How Does A Balanced Fund Work?

Author: Charles Ouko

Balanced funds are mutual funds invested in both bonds and stocks. Bonds provide income, and balanced funds purchase equities to profit from gain. A balanced mutual fund's portfolio typically consists of between 50% and 70% equities, with the remaining 30% or so being made up of bonds.

Balanced Funds: An Overview

In one mutual fund, a balanced fund—also referred to as a blended fund—offers investors a balanced combination of bonds and stocks. A balanced fund offers investors long-term growth potential and an income stream by combining a big allocation to equities with a smaller exposure to bonds.

A very high level of investment diversification is offered to investors by balanced funds, which possess thousands of assets. The traditional strategy is for a balanced fund to allocate 60% of its holdings to stocks and 40% to bonds. However, actively managed funds selected by professional investors and not dependent on market indices have the freedom to stray somewhat from the traditional 60/40 mix.

How Does it Work?

A balanced fund serves as a diversified set-it-and-forget-it portfolio. The fund accepts your investment, which is immediately dispersed among various investments depending on the fund's specified asset allocation, much like a Robo-advisor.

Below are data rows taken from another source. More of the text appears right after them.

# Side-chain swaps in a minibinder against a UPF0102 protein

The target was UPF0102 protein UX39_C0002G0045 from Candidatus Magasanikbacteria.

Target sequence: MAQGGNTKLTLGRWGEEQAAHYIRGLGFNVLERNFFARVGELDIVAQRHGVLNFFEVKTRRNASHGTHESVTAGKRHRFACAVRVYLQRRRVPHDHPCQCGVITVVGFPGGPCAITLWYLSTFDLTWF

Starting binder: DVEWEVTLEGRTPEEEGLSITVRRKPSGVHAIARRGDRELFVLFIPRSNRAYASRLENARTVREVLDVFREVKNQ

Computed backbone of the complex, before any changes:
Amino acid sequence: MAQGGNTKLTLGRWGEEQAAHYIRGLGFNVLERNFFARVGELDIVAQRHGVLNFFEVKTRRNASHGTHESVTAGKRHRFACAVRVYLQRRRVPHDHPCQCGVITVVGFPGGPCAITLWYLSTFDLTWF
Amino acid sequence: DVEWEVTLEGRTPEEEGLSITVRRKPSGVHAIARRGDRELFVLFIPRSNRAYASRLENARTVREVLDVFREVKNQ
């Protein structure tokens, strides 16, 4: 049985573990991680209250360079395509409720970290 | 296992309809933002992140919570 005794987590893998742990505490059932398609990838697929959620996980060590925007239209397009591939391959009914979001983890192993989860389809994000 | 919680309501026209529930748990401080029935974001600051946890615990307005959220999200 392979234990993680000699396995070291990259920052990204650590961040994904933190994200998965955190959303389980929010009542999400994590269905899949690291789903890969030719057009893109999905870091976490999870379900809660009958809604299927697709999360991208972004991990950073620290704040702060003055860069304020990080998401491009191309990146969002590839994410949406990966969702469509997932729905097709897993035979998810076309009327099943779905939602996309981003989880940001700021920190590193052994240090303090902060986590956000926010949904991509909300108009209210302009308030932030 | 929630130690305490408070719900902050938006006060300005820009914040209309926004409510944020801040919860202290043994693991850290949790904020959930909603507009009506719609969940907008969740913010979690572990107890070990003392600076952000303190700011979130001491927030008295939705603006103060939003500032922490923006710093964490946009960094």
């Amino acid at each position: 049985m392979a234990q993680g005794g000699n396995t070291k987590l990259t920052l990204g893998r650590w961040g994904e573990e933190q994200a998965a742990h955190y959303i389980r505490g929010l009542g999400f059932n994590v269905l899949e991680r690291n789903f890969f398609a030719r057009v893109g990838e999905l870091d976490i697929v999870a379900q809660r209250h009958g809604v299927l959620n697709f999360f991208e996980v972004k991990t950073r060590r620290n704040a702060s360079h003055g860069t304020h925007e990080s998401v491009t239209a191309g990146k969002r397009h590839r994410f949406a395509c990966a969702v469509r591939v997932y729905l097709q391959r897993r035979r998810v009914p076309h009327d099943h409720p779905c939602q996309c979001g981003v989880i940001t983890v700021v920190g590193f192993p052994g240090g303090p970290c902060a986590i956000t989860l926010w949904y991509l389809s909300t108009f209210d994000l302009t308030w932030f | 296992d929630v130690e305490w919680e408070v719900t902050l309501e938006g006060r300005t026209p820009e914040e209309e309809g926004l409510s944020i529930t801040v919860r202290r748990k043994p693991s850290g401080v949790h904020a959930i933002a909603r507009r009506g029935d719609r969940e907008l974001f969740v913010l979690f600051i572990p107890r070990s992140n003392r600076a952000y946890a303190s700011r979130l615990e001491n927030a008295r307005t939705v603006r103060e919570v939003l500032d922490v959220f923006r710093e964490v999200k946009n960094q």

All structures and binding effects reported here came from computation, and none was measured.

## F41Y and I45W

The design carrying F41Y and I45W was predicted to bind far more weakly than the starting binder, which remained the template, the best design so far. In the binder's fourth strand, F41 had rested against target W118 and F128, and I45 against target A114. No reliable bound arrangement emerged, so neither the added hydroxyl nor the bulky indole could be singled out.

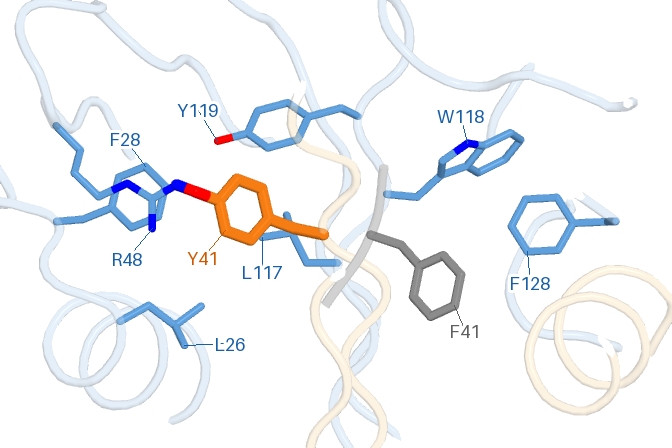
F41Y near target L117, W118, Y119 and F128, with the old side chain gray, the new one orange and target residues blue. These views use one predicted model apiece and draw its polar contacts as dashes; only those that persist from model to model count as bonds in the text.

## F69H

A balanced fund balances its portfolio when the bond or stock part veers too far from its overall target allocation.

Equities are sold during bull markets when the stock component rises to make up an excessive amount of the total fund, and the proceeds are then reinvested into the bond component to balance it. The converse frequently occurs in a bear market, where the fund will reduce its bond holdings when the stock part falls below its overall target allocation.

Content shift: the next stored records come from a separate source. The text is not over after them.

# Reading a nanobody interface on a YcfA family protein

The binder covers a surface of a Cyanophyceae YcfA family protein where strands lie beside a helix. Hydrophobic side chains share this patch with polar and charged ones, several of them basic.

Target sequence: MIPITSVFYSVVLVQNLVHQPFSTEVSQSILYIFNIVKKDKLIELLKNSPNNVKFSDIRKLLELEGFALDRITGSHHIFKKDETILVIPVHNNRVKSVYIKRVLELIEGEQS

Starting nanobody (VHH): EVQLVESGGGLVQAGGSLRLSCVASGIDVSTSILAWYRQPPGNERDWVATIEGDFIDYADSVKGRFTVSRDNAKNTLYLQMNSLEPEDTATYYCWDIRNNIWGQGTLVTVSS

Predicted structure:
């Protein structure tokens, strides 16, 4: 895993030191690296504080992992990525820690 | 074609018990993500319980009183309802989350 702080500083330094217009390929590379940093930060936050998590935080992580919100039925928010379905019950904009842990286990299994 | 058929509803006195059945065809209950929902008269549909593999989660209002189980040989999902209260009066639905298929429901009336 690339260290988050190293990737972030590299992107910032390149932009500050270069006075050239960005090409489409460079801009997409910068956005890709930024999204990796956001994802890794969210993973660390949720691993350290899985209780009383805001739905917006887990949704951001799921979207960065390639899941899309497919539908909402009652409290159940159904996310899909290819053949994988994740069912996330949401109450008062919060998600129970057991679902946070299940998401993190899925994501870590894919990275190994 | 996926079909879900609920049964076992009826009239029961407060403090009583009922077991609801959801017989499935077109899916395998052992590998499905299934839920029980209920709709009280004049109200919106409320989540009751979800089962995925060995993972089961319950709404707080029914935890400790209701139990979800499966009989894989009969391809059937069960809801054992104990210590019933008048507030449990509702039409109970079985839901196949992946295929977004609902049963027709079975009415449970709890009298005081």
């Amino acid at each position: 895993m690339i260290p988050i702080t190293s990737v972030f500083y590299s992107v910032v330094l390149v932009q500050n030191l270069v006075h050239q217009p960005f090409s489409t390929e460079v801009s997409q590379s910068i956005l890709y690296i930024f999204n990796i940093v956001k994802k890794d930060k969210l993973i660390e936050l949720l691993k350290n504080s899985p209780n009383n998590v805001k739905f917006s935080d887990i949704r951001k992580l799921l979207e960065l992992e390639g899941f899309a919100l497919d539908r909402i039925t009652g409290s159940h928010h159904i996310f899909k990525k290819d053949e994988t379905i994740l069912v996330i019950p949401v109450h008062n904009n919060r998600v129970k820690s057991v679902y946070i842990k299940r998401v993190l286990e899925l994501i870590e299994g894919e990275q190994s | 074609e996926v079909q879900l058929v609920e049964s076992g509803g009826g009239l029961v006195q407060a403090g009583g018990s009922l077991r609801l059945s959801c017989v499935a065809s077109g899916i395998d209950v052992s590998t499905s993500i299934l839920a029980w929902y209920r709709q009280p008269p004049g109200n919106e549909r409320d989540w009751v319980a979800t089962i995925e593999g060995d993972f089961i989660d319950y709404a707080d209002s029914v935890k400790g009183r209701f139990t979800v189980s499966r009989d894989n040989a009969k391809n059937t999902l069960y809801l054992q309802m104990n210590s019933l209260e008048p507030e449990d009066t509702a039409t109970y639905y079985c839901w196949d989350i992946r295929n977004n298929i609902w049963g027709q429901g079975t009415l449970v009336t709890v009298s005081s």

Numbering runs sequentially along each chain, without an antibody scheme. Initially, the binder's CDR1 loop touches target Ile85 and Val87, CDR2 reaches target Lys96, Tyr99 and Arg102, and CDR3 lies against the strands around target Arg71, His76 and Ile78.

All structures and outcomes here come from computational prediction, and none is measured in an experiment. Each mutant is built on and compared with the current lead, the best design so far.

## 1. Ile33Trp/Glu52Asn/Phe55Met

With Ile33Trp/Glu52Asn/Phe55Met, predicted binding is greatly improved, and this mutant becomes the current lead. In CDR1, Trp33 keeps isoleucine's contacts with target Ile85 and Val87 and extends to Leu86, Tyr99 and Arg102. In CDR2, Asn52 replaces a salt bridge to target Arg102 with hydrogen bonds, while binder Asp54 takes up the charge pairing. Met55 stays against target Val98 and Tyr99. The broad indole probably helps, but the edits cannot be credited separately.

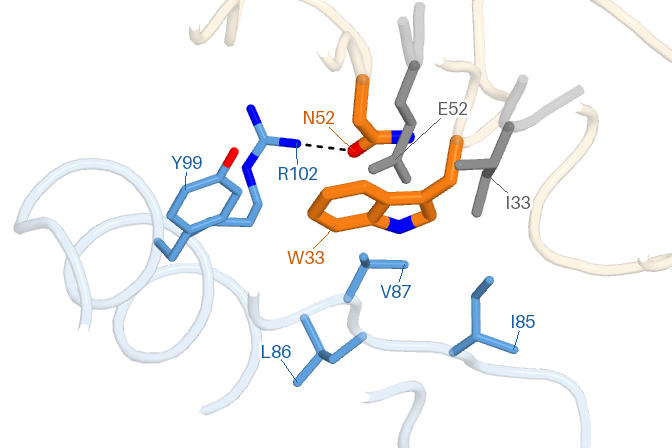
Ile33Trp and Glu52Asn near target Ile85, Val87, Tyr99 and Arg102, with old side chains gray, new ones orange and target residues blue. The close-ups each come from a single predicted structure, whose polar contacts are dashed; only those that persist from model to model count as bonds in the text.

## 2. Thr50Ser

Instead of target-date funds, Balanced funds don't adjust or vary their proportions over time and aren't concerned with your age. The stock/bond allocation for a balanced fund investor aged 35 is the same as for one aged 65.

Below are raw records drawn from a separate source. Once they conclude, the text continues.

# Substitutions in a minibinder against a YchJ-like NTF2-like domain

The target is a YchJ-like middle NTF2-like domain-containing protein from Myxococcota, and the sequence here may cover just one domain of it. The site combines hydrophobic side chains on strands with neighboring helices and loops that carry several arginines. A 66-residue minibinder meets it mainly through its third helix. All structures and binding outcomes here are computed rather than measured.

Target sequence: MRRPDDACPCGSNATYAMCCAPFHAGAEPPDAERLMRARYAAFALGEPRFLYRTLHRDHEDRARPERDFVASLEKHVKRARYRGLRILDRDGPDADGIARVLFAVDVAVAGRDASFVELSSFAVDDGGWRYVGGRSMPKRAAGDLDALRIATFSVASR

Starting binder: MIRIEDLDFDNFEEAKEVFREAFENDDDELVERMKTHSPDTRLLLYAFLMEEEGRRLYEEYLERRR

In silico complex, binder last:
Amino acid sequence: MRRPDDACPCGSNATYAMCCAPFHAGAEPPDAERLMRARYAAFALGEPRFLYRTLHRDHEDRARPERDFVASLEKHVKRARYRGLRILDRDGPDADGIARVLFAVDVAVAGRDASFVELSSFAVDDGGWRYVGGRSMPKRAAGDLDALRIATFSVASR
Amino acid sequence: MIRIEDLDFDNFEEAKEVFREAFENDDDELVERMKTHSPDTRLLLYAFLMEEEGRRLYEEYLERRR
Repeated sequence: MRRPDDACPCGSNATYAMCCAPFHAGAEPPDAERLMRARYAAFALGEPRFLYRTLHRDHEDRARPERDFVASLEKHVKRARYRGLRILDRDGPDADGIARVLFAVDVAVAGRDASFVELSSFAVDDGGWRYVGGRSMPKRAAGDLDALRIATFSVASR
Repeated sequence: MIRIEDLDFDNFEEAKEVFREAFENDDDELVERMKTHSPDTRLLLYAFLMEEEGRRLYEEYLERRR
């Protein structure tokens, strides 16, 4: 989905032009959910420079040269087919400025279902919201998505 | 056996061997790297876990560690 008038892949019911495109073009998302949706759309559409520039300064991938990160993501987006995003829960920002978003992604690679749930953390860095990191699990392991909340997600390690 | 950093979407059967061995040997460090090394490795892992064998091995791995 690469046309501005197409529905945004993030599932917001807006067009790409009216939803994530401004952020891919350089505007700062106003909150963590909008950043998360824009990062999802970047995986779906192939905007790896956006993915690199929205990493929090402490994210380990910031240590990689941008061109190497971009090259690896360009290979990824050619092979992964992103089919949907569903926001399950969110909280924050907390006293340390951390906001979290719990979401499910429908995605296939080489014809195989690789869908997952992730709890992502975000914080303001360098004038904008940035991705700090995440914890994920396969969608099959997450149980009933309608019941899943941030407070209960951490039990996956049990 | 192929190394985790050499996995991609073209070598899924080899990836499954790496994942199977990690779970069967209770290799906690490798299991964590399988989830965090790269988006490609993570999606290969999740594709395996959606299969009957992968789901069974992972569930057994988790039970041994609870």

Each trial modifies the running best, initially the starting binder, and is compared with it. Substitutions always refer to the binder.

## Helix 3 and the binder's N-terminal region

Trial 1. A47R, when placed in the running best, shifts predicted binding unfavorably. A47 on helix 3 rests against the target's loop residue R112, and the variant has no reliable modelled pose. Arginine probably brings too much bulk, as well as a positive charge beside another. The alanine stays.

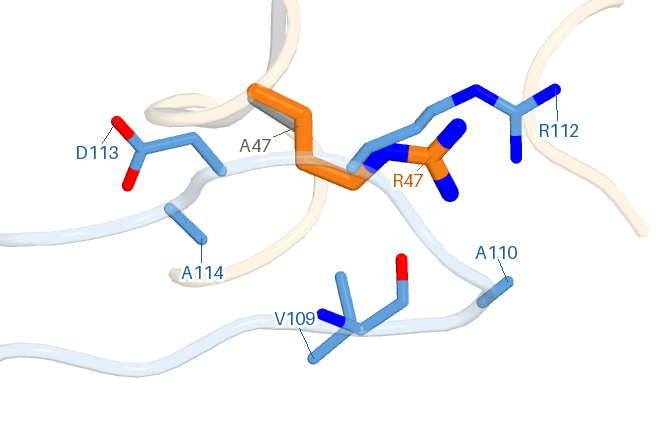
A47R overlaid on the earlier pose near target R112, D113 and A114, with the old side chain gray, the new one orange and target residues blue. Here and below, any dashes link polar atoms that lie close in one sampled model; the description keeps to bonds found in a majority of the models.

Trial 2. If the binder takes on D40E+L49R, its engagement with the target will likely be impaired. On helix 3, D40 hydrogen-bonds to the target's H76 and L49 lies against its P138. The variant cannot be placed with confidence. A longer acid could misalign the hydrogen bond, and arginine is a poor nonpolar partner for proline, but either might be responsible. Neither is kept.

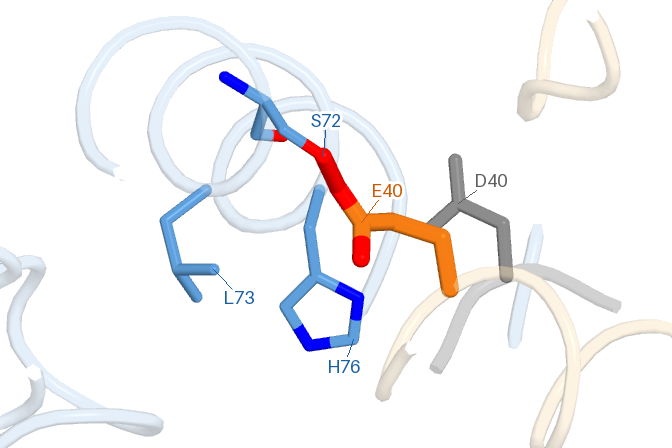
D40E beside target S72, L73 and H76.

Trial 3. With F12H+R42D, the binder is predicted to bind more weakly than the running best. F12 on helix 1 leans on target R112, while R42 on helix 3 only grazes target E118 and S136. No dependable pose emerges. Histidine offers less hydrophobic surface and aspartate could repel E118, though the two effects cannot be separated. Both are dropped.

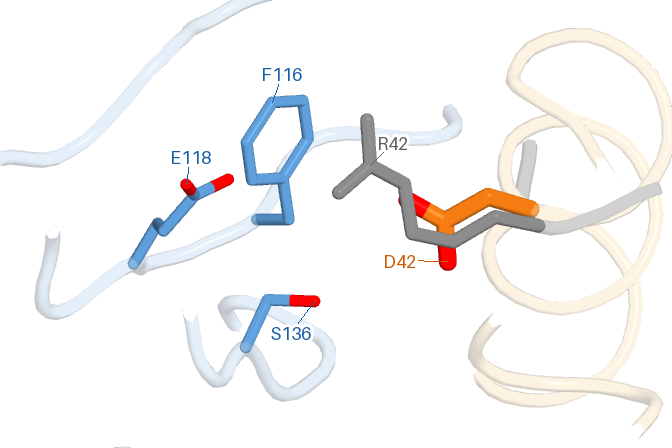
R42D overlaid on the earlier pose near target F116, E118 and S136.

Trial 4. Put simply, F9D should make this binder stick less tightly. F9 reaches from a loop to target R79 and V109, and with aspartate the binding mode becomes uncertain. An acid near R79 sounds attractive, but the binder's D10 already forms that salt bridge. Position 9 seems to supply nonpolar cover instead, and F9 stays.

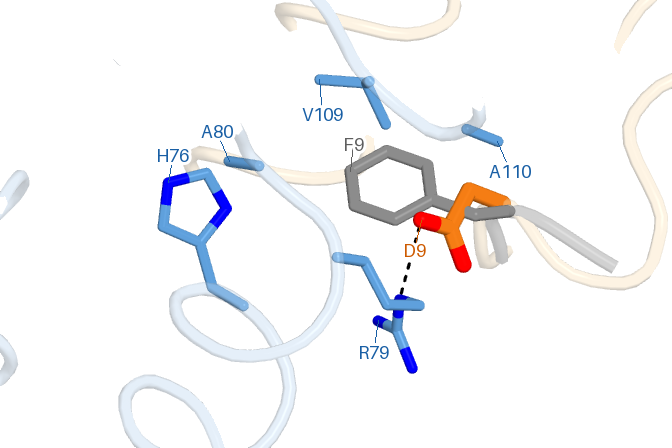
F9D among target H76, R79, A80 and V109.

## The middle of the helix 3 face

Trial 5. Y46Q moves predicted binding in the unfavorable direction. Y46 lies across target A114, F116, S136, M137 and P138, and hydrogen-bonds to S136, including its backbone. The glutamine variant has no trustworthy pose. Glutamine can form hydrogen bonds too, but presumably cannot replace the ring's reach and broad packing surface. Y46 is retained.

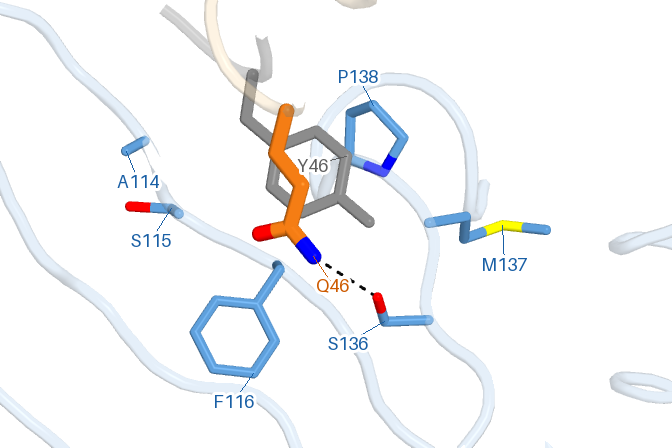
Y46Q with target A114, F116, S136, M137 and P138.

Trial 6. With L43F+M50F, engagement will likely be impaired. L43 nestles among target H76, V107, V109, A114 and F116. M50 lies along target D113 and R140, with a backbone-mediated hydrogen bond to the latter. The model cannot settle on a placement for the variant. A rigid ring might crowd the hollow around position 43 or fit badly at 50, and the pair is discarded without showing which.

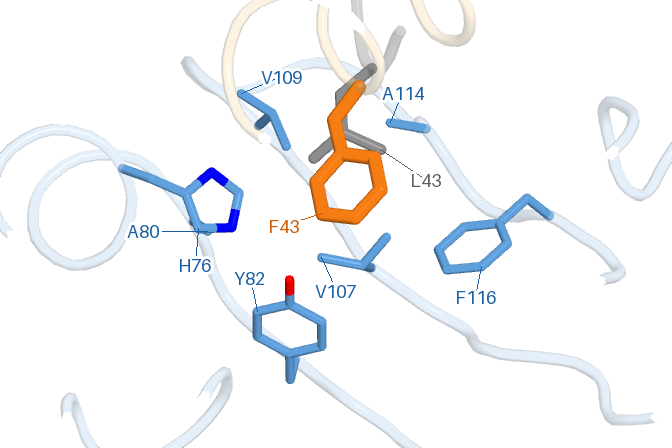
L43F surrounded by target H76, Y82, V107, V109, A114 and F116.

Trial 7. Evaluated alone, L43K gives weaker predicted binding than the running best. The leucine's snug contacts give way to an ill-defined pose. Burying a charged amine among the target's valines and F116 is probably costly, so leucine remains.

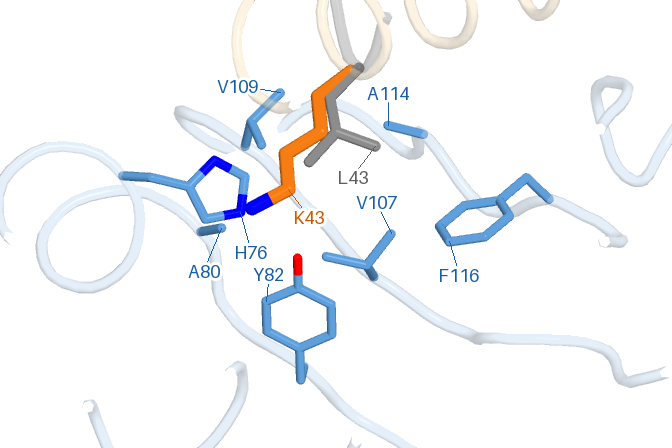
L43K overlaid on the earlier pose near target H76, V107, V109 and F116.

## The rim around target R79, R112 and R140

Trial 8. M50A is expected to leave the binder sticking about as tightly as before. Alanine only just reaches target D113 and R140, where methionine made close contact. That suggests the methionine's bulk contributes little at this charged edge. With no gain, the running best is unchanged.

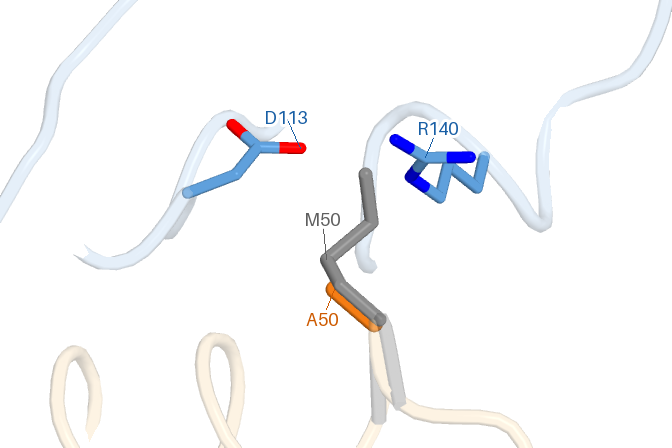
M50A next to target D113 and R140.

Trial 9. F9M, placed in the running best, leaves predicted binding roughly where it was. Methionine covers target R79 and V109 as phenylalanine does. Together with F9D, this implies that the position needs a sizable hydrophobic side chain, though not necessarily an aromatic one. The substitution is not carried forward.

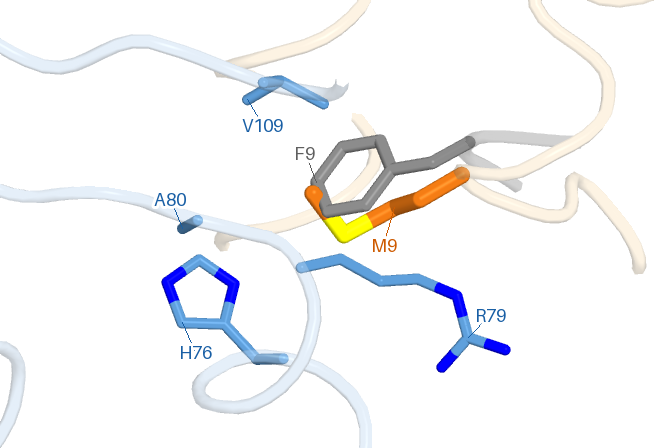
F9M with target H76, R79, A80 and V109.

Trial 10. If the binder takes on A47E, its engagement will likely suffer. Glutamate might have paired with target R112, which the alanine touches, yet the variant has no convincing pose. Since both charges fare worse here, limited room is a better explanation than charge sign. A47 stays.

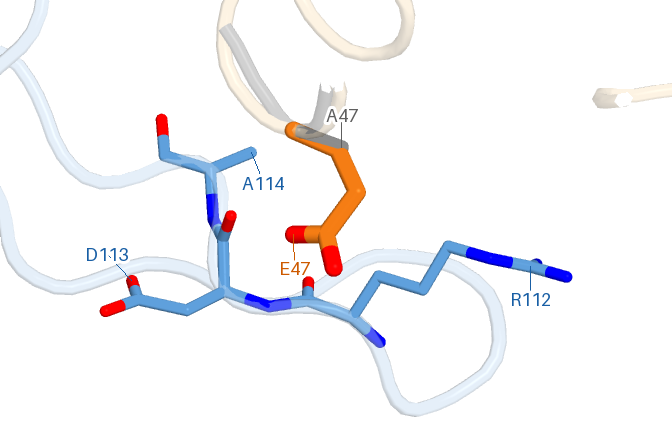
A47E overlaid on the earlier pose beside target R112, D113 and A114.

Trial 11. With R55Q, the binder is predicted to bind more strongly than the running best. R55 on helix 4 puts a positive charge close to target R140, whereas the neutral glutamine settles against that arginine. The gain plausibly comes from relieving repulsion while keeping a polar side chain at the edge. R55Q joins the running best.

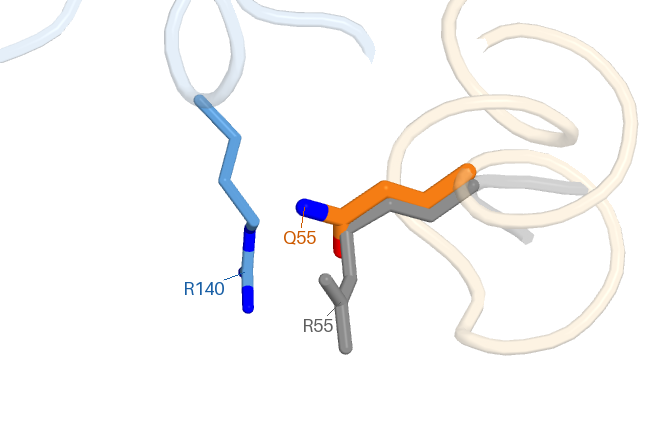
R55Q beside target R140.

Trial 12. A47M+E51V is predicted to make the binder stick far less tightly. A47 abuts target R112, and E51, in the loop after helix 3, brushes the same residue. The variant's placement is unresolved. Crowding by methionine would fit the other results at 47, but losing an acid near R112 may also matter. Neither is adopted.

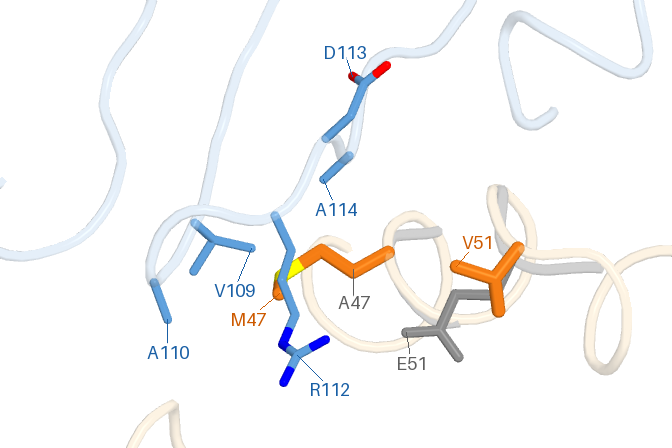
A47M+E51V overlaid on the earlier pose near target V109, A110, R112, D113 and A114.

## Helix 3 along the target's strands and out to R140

The equities and bonds in a target-date fund are chosen depending on age. There is a greater emphasis on equities for younger investors with lots of time until retirement.

The benefits of balanced funds

Balanced funds provide a straightforward strategy that tackles some of the most crucial aspects of effective long-term investing in an investment environment where thousands of exchange-traded (ETFs) and mutual funds are selected.

Instant diversification. You can invest in a diverse portfolio that likely contains hundreds of stocks and bonds with just one investment. A balanced fund might be an appropriate starting point if your portfolio is currently sitting in cash and you're having trouble getting started.

Do not struggle against your emotions. "Buy low, sell high" is a key for successful investment. However, buying additional stock during a down market and selling equities while performing well can be challenging. You don't have to worry about this behavioral difficulty because balanced funds periodically rebalance to keep in line with their initial asset allocation mix.

With a built-in bad market cushion, there is a substantial upside. U.S. stock returns have historically averaged 10.3% annually annualized. That is superior to the portfolio's average annualized 9.1 percent return, comprised of 60% stocks and 40% bonds. However, the cost of owning some bonds can be worth it if you find downturn markets unsettling.